After extensive economic analysis, BOEM has awarded 307 leases on tracts covering 1,648,831 acres to the successful high bidders who participated in the sale, which made 7,299 unleased blocks covering about 38.6 million acres available offshore Louisiana, Mississippi and Alabama. The accepted high bids are valued at $1,199,052,037.
The terms of Sale 227 continued a range of incentives to encourage diligent development and ensure a fair return to taxpayers — including an increased minimum bid for deepwater tracts, escalating rental rates and tiered durational terms with relatively short base periods followed by additional time under the same lease if the operator drills a well during the initial period.
BOEM increased its minimum bid requirement in deepwater to $100 per acre, up from $37.50 in Central Gulf of Mexico lease sales prior to 2012. Rigorous historical analysis showed that leases that received high bids of less than $100 per acre have experienced virtually no exploration and development activities.

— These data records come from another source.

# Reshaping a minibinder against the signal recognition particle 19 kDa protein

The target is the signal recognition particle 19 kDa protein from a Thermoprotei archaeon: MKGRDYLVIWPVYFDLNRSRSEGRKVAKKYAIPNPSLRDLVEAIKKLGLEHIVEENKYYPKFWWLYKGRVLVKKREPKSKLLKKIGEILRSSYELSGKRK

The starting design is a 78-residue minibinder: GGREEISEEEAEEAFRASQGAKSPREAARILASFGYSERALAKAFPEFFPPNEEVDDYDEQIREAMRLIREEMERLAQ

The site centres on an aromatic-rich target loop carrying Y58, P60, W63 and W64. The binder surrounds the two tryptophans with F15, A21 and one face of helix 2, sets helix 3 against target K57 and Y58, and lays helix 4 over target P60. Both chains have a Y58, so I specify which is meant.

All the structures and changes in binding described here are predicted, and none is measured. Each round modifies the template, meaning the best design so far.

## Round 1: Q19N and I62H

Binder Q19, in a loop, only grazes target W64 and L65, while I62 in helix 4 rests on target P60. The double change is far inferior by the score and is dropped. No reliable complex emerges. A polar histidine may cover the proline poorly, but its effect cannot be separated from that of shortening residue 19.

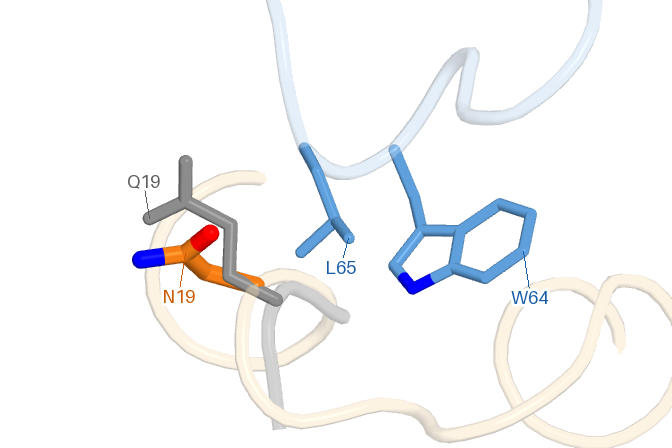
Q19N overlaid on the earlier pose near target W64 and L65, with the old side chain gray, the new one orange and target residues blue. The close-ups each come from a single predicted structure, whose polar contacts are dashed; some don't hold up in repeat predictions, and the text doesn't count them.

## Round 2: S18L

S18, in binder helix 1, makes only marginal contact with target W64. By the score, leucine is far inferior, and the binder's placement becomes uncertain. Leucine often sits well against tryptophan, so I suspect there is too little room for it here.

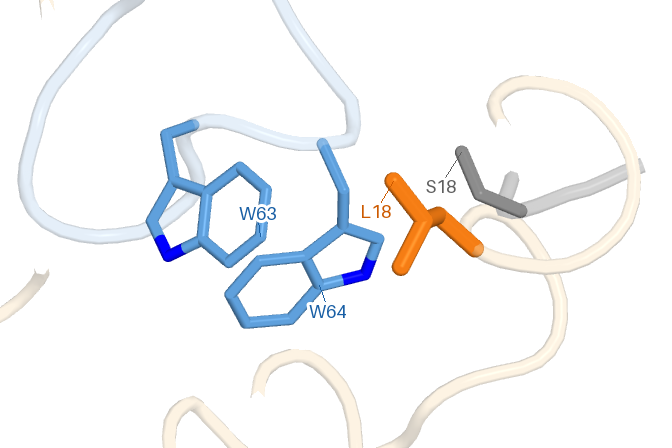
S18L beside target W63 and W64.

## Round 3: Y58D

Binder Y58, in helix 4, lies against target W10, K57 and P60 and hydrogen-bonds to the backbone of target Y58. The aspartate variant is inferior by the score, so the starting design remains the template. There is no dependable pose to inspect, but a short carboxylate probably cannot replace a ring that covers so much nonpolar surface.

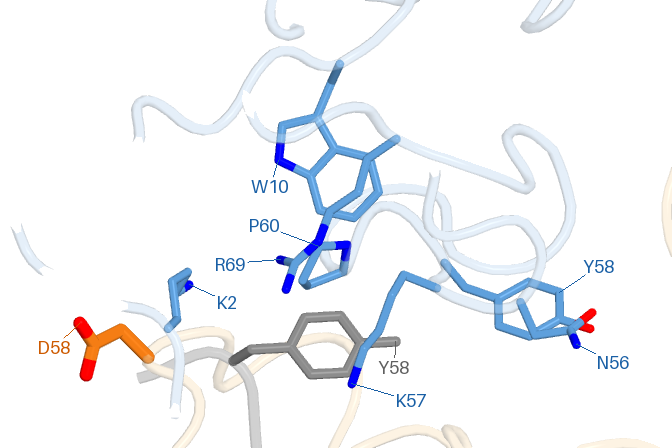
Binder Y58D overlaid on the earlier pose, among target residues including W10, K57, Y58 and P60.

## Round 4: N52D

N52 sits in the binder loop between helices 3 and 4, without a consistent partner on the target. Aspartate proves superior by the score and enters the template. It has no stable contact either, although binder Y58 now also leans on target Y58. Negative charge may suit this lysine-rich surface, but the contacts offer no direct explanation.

During the sale, 52 companies submitted 407 bids totaling $1,595,397,446 on 320 tracts. A total of $1,214,675,536 was received in high bids. BOEM rejected thirteen high bids, totaling $15,623,499 after determining that the value of those bids was insufficient to provide the public with fair market value for the tracts.
BOEM will reoffer these tracts as part of the next Central Gulf of Mexico sale, which is currently scheduled for March of 2014.
The highest bid accepted was $81,787,999, submitted by Samson Offshore, and Statoil Gulf of Mexico for Walker Ridge, Block 271. The tract is at depths greater than 5,249′ (1600 m.) and received two bids.